Does npm allow you to publish earlier versions of a package? The only documentation I could find was on npm’s site:
[npm-publish] Fails if the package name and version combination already exists in the specified registry.
Once a package is published with a given name and version, that specific name and version combination can never be used again…
So by these specs, could I theoretically publish v3.2.0-beta before publishing v3.1.0, as long as none of those name–version combinations already exist? (I assume the answer is “yes,” but you never know if the author left out what they considered obvious: that version numbers should only increase.)

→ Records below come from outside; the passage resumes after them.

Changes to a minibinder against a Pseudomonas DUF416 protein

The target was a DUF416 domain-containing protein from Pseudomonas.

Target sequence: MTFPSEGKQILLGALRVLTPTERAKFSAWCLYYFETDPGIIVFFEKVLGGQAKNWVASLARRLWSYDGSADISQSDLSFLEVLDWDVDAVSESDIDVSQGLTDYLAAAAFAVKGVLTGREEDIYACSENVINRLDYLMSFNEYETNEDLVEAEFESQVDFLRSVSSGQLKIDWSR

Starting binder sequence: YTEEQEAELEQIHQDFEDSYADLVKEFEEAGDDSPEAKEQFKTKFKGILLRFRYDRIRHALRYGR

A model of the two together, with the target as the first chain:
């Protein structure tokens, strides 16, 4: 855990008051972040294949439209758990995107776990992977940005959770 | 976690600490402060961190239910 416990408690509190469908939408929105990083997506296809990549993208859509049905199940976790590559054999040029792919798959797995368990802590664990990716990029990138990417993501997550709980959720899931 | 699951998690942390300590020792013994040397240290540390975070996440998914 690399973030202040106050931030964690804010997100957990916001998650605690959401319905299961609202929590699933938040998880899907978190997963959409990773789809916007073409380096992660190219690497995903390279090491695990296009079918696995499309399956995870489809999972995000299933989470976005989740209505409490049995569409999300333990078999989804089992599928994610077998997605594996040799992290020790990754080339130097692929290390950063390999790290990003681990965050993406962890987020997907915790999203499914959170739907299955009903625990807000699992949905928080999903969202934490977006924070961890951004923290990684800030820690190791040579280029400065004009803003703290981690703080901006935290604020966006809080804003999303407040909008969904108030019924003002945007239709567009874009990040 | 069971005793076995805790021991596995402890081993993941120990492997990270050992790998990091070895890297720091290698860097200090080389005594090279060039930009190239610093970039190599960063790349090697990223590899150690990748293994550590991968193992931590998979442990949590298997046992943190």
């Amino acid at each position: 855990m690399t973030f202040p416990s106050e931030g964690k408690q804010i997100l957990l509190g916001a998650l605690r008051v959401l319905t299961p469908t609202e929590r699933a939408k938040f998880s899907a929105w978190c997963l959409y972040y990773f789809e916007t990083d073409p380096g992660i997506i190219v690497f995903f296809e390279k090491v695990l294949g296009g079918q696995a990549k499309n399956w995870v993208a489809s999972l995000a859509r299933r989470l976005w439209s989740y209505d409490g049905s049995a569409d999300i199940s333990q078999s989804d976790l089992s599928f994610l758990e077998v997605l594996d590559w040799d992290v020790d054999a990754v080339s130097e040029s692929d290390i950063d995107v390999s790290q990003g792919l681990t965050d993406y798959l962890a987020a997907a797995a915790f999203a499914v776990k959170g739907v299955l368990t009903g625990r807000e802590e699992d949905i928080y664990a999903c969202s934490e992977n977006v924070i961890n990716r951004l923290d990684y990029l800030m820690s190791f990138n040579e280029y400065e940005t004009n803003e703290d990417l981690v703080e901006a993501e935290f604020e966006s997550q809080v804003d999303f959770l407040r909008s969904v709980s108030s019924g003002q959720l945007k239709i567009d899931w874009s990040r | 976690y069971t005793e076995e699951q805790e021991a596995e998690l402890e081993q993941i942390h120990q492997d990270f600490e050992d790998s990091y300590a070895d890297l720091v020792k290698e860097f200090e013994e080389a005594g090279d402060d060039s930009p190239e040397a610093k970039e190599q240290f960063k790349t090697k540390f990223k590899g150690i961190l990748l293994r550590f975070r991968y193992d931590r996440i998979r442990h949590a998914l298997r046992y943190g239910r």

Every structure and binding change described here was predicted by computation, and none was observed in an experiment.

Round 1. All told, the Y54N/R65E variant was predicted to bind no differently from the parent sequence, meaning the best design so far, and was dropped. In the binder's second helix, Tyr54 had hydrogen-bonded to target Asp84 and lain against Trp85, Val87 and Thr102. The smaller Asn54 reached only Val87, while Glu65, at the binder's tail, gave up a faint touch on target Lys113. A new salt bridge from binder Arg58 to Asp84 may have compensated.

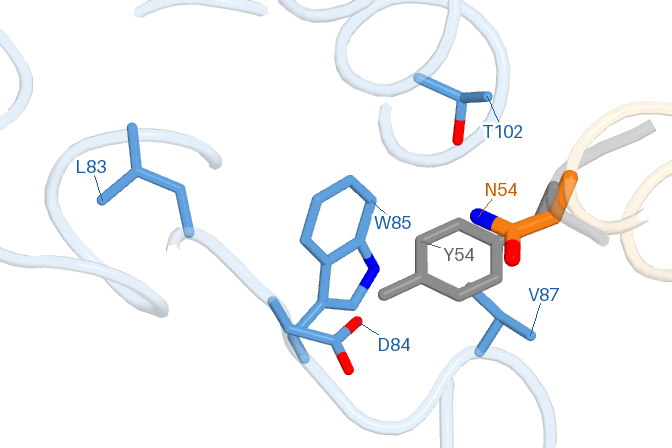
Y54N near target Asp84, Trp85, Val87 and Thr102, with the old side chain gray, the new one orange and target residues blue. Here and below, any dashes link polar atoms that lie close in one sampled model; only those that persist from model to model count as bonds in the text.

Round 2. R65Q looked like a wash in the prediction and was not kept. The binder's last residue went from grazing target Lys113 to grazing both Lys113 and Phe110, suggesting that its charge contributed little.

This is the reason I ask. My current latest version is v3.1.0-beta, and I’ve been doing work on my development branch ever since that release. But now I’m at a point where v3.2 is feature-locked, that is, no new features are to be added. So I feel like it’s time to go ahead and publish v3.2.0-beta and start testing for bugs. However, v3.1.0 (stable) hasn’t been published yet, and I don’t want to wait until that release to publish my beta of v3.2.
So essentially, am I free to publish v3.2.0-beta now, even though v3.1 is still in beta, and then next week, would I still be able to publish v3.1.0 even though it is has a lower version number? Or will npm report an error if I attempt to do so?
Can you point to any examples of packages that have done this? And which version does the latest tag point to: the most recent, or the most precedent (having the highest precedence)?